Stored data
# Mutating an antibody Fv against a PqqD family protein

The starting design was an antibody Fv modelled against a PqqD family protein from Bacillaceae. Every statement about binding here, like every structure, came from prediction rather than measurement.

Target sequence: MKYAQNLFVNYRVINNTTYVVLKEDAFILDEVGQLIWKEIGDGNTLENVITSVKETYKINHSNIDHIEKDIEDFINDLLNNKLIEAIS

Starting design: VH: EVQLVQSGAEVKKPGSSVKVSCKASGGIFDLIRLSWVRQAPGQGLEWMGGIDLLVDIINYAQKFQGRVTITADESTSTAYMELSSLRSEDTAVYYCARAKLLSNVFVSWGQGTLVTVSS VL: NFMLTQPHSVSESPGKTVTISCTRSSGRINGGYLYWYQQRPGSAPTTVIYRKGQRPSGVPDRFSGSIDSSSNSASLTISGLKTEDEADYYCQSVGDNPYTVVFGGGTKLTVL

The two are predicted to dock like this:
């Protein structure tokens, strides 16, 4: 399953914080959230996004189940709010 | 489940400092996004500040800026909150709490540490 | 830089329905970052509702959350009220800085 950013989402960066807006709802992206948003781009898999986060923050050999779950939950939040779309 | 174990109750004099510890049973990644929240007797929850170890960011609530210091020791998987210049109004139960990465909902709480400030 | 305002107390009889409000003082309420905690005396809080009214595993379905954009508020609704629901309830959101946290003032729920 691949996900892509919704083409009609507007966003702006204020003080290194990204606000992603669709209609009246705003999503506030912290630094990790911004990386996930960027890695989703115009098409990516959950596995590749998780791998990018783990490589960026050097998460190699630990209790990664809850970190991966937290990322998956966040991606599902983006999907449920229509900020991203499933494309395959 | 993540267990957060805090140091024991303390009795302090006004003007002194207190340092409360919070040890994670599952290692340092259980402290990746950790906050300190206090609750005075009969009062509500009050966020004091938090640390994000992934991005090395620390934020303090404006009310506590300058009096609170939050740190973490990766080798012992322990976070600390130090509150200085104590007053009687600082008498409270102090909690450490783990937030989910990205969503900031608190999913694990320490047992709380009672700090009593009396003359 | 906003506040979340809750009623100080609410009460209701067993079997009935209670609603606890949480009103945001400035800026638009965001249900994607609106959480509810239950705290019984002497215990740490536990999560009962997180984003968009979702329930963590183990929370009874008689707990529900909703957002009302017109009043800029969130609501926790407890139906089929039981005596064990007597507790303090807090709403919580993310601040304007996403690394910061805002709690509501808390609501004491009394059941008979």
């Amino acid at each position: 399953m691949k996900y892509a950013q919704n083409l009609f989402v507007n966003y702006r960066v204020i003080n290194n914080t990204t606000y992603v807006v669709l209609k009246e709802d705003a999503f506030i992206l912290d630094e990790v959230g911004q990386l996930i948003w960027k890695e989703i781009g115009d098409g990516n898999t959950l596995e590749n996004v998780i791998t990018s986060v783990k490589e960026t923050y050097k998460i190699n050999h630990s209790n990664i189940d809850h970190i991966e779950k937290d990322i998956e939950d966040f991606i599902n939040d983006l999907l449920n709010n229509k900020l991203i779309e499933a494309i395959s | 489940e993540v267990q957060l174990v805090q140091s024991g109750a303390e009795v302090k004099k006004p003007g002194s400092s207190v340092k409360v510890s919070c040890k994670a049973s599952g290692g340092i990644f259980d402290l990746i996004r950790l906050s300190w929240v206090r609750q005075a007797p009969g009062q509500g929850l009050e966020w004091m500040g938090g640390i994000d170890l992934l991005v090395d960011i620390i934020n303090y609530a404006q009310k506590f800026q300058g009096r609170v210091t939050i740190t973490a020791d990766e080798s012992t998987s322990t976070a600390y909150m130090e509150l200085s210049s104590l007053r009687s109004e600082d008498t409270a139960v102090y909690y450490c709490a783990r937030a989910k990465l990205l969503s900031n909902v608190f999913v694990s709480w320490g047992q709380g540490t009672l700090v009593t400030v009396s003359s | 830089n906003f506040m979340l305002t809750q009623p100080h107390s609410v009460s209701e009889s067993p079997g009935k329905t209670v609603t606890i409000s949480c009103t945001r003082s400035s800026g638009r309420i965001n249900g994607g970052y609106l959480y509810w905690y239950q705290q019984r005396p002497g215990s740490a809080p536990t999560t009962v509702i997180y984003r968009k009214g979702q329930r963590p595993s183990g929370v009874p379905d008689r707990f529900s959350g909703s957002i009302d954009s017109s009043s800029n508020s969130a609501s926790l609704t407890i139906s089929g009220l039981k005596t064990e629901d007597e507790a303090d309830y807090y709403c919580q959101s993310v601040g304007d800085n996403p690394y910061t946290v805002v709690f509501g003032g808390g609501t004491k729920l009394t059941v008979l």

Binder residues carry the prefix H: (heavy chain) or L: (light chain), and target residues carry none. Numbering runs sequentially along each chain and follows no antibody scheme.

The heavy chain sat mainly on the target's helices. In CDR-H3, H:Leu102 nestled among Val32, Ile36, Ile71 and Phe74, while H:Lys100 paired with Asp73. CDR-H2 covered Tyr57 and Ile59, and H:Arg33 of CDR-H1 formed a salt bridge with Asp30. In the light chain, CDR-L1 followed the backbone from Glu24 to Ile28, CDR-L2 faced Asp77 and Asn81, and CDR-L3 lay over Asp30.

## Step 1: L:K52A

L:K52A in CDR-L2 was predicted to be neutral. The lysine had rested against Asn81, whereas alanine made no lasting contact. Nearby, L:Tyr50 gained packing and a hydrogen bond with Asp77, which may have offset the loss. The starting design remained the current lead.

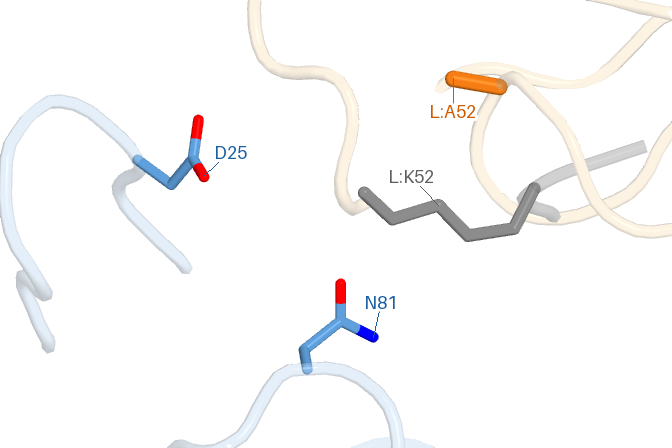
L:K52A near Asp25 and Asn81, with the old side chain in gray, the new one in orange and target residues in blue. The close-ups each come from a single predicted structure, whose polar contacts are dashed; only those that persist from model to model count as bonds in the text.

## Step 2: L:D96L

▶ [Work request]: The records above need retyping in full. Omit the pictures, and change nothing else.

▶ [Result of this exercise]:
# Mutating an antibody Fv against a PqqD family protein

The starting design was an antibody Fv modelled against a PqqD family protein from Bacillaceae. Every statement about binding here, like every structure, came from prediction rather than measurement.

Target sequence: MKYAQNLFVNYRVINNTTYVVLKEDAFILDEVGQLIWKEIGDGNTLENVITSVKETYKINHSNIDHIEKDIEDFINDLLNNKLIEAIS

Starting design: VH: EVQLVQSGAEVKKPGSSVKVSCKASGGIFDLIRLSWVRQAPGQGLEWMGGIDLLVDIINYAQKFQGRVTITADESTSTAYMELSSLRSEDTAVYYCARAKLLSNVFVSWGQGTLVTVSS VL: NFMLTQPHSVSESPGKTVTISCTRSSGRINGGYLYWYQQRPGSAPTTVIYRKGQRPSGVPDRFSGSIDSSSNSASLTISGLKTEDEADYYCQSVGDNPYTVVFGGGTKLTVL

The two are predicted to dock like this:
């Protein structure tokens, strides 16, 4: 399953914080959230996004189940709010 | 489940400092996004500040800026909150709490540490 | 830089329905970052509702959350009220800085 950013989402960066807006709802992206948003781009898999986060923050050999779950939950939040779309 | 174990109750004099510890049973990644929240007797929850170890960011609530210091020791998987210049109004139960990465909902709480400030 | 305002107390009889409000003082309420905690005396809080009214595993379905954009508020609704629901309830959101946290003032729920 691949996900892509919704083409009609507007966003702006204020003080290194990204606000992603669709209609009246705003999503506030912290630094990790911004990386996930960027890695989703115009098409990516959950596995590749998780791998990018783990490589960026050097998460190699630990209790990664809850970190991966937290990322998956966040991606599902983006999907449920229509900020991203499933494309395959 | 993540267990957060805090140091024991303390009795302090006004003007002194207190340092409360919070040890994670599952290692340092259980402290990746950790906050300190206090609750005075009969009062509500009050966020004091938090640390994000992934991005090395620390934020303090404006009310506590300058009096609170939050740190973490990766080798012992322990976070600390130090509150200085104590007053009687600082008498409270102090909690450490783990937030989910990205969503900031608190999913694990320490047992709380009672700090009593009396003359 | 906003506040979340809750009623100080609410009460209701067993079997009935209670609603606890949480009103945001400035800026638009965001249900994607609106959480509810239950705290019984002497215990740490536990999560009962997180984003968009979702329930963590183990929370009874008689707990529900909703957002009302017109009043800029969130609501926790407890139906089929039981005596064990007597507790303090807090709403919580993310601040304007996403690394910061805002709690509501808390609501004491009394059941008979």
């Amino acid at each position: 399953m691949k996900y892509a950013q919704n083409l009609f989402v507007n966003y702006r960066v204020i003080n290194n914080t990204t606000y992603v807006v669709l209609k009246e709802d705003a999503f506030i992206l912290d630094e990790v959230g911004q990386l996930i948003w960027k890695e989703i781009g115009d098409g990516n898999t959950l596995e590749n996004v998780i791998t990018s986060v783990k490589e960026t923050y050097k998460i190699n050999h630990s209790n990664i189940d809850h970190i991966e779950k937290d990322i998956e939950d966040f991606i599902n939040d983006l999907l449920n709010n229509k900020l991203i779309e499933a494309i395959s | 489940e993540v267990q957060l174990v805090q140091s024991g109750a303390e009795v302090k004099k006004p003007g002194s400092s207190v340092k409360v510890s919070c040890k994670a049973s599952g290692g340092i990644f259980d402290l990746i996004r950790l906050s300190w929240v206090r609750q005075a007797p009969g009062q509500g929850l009050e966020w004091m500040g938090g640390i994000d170890l992934l991005v090395d960011i620390i934020n303090y609530a404006q009310k506590f800026q300058g009096r609170v210091t939050i740190t973490a020791d990766e080798s012992t998987s322990t976070a600390y909150m130090e509150l200085s210049s104590l007053r009687s109004e600082d008498t409270a139960v102090y909690y450490c709490a783990r937030a989910k990465l990205l969503s900031n909902v608190f999913v694990s709480w320490g047992q709380g540490t009672l700090v009593t400030v009396s003359s | 830089n906003f506040m979340l305002t809750q009623p100080h107390s609410v009460s209701e009889s067993p079997g009935k329905t209670v609603t606890i409000s949480c009103t945001r003082s400035s800026g638009r309420i965001n249900g994607g970052y609106l959480y509810w905690y239950q705290q019984r005396p002497g215990s740490a809080p536990t999560t009962v509702i997180y984003r968009k009214g979702q329930r963590p595993s183990g929370v009874p379905d008689r707990f529900s959350g909703s957002i009302d954009s017109s009043s800029n508020s969130a609501s926790l609704t407890i139906s089929g009220l039981k005596t064990e629901d007597e507790a303090d309830y807090y709403c919580q959101s993310v601040g304007d800085n996403p690394y910061t946290v805002v709690f509501g003032g808390g609501t004491k729920l009394t059941v008979l």

Binder residues carry the prefix H: (heavy chain) or L: (light chain), and target residues carry none. Numbering runs sequentially along each chain and follows no antibody scheme.

The heavy chain sat mainly on the target's helices. In CDR-H3, H:Leu102 nestled among Val32, Ile36, Ile71 and Phe74, while H:Lys100 paired with Asp73. CDR-H2 covered Tyr57 and Ile59, and H:Arg33 of CDR-H1 formed a salt bridge with Asp30. In the light chain, CDR-L1 followed the backbone from Glu24 to Ile28, CDR-L2 faced Asp77 and Asn81, and CDR-L3 lay over Asp30.

## Step 1: L:K52A

L:K52A in CDR-L2 was predicted to be neutral. The lysine had rested against Asn81, whereas alanine made no lasting contact. Nearby, L:Tyr50 gained packing and a hydrogen bond with Asp77, which may have offset the loss. The starting design remained the current lead.

L:K52A near Asp25 and Asn81, with the old side chain in gray, the new one in orange and target residues in blue. The close-ups each come from a single predicted structure, whose polar contacts are dashed; only those that persist from model to model count as bonds in the text.

## Step 2: L:D96L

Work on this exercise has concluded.